Switzerland-based photography duo, Scanderbeg Sauer, is currently exhibiting photographs from their “Decommissioned” series at the Widmer+Theodoridis Contemporary Gallery.
As I took in the photographs, my thoughts turned to FT Marinetti and the dream of a mechanical future. In his 1909 Futurist Manifesto, Marinetti wrote:
They will find us at last one winter’s night in the depths of the country in a sad hangar echoing with the notes of the monotonous rain, crouched near our trembling aeroplanes, warming our hands at the wretched fire which our books of today will make when they flame gaily beneath the glittering flight of their pictures.
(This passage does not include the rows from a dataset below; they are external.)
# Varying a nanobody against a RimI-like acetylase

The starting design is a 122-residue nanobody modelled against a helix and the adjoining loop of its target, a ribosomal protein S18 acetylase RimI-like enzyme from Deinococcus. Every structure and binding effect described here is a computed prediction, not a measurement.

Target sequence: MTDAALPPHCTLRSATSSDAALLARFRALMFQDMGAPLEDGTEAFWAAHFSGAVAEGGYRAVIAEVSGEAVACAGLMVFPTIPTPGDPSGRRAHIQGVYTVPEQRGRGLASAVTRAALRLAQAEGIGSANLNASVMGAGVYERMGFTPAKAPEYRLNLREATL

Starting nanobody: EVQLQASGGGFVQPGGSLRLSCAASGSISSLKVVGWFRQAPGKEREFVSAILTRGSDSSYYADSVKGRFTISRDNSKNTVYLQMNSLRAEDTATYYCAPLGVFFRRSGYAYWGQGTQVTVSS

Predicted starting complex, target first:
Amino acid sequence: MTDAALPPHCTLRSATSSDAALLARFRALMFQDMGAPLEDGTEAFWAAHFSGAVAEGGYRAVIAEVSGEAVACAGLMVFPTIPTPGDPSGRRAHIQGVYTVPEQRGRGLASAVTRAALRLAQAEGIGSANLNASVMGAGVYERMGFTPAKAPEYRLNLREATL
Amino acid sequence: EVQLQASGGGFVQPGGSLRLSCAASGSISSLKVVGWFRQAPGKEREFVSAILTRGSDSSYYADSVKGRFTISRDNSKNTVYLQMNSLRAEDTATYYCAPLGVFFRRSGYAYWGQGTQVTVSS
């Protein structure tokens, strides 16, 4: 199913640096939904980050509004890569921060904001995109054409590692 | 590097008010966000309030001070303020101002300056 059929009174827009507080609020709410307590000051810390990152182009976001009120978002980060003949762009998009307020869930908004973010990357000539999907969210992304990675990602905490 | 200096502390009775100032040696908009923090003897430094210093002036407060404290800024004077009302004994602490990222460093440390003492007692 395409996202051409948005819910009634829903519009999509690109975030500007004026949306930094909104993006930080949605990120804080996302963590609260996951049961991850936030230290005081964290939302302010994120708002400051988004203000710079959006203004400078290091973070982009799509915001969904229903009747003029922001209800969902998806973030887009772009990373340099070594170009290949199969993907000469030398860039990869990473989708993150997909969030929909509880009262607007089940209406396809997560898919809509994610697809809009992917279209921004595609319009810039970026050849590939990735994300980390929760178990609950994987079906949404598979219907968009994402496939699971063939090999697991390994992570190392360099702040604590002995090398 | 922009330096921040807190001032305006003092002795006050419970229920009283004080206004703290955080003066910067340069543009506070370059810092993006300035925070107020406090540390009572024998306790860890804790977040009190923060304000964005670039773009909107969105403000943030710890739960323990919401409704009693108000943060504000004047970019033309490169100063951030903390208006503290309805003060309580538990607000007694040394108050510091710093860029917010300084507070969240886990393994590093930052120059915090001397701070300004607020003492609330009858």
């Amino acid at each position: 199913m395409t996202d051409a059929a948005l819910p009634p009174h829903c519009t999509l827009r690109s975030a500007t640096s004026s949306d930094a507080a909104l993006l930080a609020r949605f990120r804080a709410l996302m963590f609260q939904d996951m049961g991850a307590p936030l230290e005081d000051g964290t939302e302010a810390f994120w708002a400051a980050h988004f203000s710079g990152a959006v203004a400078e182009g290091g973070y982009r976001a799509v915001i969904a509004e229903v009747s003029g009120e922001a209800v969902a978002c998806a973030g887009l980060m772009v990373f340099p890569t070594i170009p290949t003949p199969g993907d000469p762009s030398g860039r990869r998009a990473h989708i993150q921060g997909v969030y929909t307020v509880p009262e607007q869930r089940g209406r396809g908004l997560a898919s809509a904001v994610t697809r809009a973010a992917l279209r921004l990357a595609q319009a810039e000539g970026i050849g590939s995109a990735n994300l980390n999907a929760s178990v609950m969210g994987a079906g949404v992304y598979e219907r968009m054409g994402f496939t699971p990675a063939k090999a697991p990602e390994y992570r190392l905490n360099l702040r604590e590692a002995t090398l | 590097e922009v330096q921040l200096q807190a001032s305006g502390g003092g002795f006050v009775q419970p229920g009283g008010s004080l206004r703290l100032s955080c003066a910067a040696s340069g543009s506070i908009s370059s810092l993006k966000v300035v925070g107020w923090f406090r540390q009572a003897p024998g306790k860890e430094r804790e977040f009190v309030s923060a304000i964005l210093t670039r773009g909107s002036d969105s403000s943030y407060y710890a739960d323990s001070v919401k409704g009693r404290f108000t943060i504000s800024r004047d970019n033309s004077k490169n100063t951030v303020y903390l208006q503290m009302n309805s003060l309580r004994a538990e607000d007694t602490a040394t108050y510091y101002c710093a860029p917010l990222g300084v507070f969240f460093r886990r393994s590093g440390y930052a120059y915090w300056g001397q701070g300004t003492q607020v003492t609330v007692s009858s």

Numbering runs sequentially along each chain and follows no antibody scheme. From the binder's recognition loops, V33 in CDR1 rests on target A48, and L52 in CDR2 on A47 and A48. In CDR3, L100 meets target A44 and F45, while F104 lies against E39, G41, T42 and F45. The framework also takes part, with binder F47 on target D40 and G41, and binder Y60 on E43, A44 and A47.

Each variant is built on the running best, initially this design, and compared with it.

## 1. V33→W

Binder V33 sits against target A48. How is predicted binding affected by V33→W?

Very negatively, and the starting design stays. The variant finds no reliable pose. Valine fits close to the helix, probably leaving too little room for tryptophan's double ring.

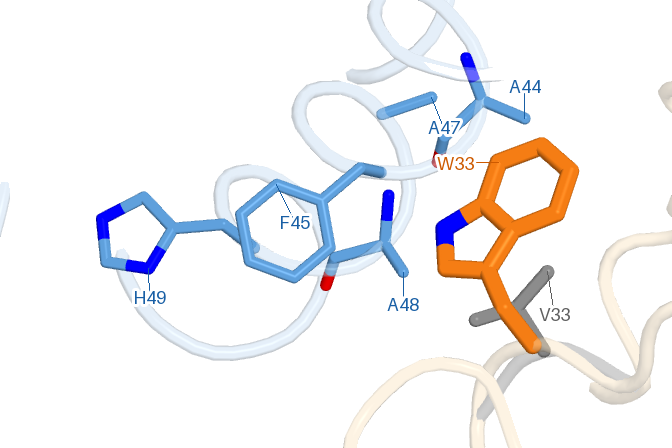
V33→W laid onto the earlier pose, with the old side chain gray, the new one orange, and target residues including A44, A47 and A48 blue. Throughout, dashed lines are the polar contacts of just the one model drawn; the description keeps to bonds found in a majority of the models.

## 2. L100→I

These images of decommissioned planes were taken at the Mojave Air and Space Port in the California desert. The gallery’s press release offers an excellent counterpoint to the Futurist dream, to “yesterday’s tomorrows“:
While some planes continue landing at large international airports like LAX, ZRH and JFK, MHV marks the end of the line for others: MHV is the IATA airport code for Mojave Air and Space Port and normally signals the last destination these aeroplanes will see. Very few are able to leave here and continue operating, the remainder spend the rest of their existence as a spare parts store. SCANDERBEG SAUER approached these disused and discarded machines and captured their beat and battered beauty with delicate sensitivity.
Since the inception of air travel, the aeroplane has not only transported passengers but has also acted as a projection surface for people’s dreams… In the rising Western economy, aeroplanes embody potency and success like no other technological achievement. With the introduction of the wide-bodied passenger airliner, the Boeing 747, aka the ‘Jumbo Jet’, air travel was finally presented with an icon that would become the emblem of freedom and success for generations of people.
What once stood for dynamism, elegance, beauty and speed now lays askew, jacked up and split open in hot desert sand. Nevertheless, SCANDERBEG SAUER manage to conjure up the resplendent past of these lifeless bodies in their aesthetically flawless images. What we see are the staple favourites: a Jumbo Jet, a DC-10, a Convair – all somewhat worse for wear, but perfectly recognisable. Missing undercarriages, engines and even completely missing wings cannot overshadow beauty. There is nothing left of dynamism here; on the contrary, it is now only the eye that slowly wanders over the image. Nothing more moves. Time has lost its relevance. Man fades out leaving only the relics of his existence behind.
Presenting the attractive side of industries and their products in their commissioned works, SCANDERBEG SAUER now highlight the darker side of the global economy in ‘Decommissioned’. Discarded aeroplanes stand as a memorial to inflated air travel, limited oil deposits and an unappeased appetite for greater and cheaper travel. It is not without reason or shame that [they] have been carefully removed.
These photos have also been featured in SWISS Magazine.